Quería negociar con Si Fan y que Bai Bing fuera la moneda de cambio.

Si Si Fan se negaba, haría que Bai Bing se lo contara todo.

Al ver que Bai Bing todavía dudaba un poco, Yin Xun continuó persuadiéndolo: —Joven, ¿estás apostando tu futuro al desarrollo de Si Fan?

¿Crees que si Si Fan tiene éxito en el futuro, te apreciará?

¿No sabes qué clase de persona es?

No importa en qué le ayudes, en cuanto dejes de serle útil, te dará una patada y te echará.

—¿Por qué debería creerte?

—Bai Bing todavía no creía las palabras de Yin Xun.

Yin Xun no siguió explicando.

A veces, las palabras no bastan para convencer a una persona.

Es mejor dejar que la otra persona vea la futilidad por sí misma.

Yin Xun buscó el número de teléfono de Si Fan y marcó.

—¿Hola?

—La llamada fue atendida muy rápidamente.

Por el sonido, Si Fan parecía estar todavía medio dormido.

—Si Fan, nuestra relación ya está como está.

No hay necesidad de mantener el suspense.

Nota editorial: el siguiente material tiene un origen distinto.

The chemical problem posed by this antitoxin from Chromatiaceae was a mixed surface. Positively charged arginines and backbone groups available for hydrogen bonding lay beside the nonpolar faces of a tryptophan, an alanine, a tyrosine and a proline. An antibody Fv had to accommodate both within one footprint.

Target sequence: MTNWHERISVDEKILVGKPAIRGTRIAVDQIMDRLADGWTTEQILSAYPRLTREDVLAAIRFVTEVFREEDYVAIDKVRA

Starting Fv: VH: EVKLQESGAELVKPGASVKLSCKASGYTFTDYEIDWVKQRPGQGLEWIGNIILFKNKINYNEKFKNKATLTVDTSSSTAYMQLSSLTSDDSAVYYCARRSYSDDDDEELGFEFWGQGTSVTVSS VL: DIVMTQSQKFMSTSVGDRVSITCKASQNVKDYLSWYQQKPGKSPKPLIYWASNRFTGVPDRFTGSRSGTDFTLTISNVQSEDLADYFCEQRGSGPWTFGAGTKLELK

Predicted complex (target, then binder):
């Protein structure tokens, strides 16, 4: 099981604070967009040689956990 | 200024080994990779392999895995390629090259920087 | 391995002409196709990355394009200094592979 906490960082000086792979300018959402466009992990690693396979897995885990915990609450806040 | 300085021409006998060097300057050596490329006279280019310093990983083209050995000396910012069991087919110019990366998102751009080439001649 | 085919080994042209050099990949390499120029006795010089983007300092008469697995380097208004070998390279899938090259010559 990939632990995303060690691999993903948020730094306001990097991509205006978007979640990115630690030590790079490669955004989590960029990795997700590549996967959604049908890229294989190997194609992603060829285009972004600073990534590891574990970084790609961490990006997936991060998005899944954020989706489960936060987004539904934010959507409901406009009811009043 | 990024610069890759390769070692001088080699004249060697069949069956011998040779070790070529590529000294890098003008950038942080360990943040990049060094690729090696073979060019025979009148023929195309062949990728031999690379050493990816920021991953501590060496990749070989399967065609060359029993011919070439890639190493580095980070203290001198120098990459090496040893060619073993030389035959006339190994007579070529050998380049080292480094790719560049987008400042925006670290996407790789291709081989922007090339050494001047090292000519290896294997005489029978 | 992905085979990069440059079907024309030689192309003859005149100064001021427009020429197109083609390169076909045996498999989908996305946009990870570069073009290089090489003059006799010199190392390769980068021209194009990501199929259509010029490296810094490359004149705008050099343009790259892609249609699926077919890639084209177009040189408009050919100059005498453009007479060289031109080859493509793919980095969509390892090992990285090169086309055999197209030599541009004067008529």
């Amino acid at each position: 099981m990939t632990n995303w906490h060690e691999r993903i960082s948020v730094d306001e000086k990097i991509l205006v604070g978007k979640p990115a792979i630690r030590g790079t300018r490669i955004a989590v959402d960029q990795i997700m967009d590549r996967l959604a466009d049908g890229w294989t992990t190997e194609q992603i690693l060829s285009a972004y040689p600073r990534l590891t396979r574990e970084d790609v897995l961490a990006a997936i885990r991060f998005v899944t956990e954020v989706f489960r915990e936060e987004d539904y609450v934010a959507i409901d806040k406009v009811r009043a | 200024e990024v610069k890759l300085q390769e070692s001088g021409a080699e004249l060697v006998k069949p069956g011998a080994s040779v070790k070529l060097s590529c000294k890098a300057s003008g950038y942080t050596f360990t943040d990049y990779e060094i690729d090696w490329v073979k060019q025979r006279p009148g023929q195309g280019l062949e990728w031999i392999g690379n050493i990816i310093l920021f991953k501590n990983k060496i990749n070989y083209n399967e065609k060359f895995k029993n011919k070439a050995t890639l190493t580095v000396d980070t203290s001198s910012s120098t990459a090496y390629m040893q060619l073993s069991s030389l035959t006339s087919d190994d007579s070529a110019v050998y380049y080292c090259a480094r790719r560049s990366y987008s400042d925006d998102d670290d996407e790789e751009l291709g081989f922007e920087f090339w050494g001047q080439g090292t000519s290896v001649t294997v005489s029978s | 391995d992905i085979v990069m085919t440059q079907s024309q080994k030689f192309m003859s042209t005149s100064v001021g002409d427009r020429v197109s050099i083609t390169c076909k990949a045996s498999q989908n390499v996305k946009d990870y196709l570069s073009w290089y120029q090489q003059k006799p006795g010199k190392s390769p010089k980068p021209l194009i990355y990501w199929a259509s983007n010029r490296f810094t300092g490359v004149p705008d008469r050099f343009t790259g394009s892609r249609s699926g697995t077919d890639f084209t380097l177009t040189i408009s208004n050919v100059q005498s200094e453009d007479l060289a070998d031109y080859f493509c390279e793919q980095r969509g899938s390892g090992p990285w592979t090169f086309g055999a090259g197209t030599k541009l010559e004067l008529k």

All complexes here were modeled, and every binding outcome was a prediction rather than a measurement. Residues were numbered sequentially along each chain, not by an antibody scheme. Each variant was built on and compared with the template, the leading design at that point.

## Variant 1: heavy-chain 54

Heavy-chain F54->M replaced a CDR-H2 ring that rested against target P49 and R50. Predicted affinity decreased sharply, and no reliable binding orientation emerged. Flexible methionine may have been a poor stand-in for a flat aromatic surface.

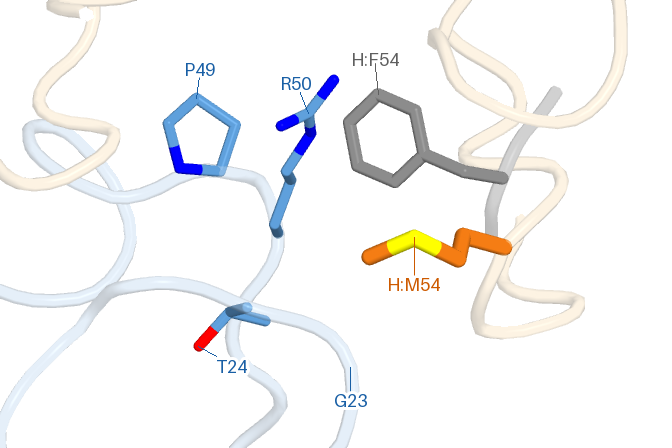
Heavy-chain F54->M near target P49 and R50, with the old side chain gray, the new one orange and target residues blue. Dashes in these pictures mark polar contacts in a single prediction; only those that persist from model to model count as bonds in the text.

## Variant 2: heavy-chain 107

Si hay algo que decir, lo diré sin más.

Sé que enviaste a alguien a capturar a Chen Meng.

Voy a negociar contigo.

Tú dejas ir a Chen Meng y yo dejo ir a Bai Bing.

¿Qué te parece?

—La voz de Yin Xun no era ni rápida ni lenta.

—¿Qué has dicho?

—Si Fan se despejó de inmediato y preguntó con voz grave—.

¿Qué sabes de Chen Meng?

Que yo sepa, no tienes nada que ver con Chen Meng, ¿verdad?

Yin Xun dijo: —Intercambiemos respuestas.

Dime dónde está Chen Meng y yo te diré cuál es nuestra relación.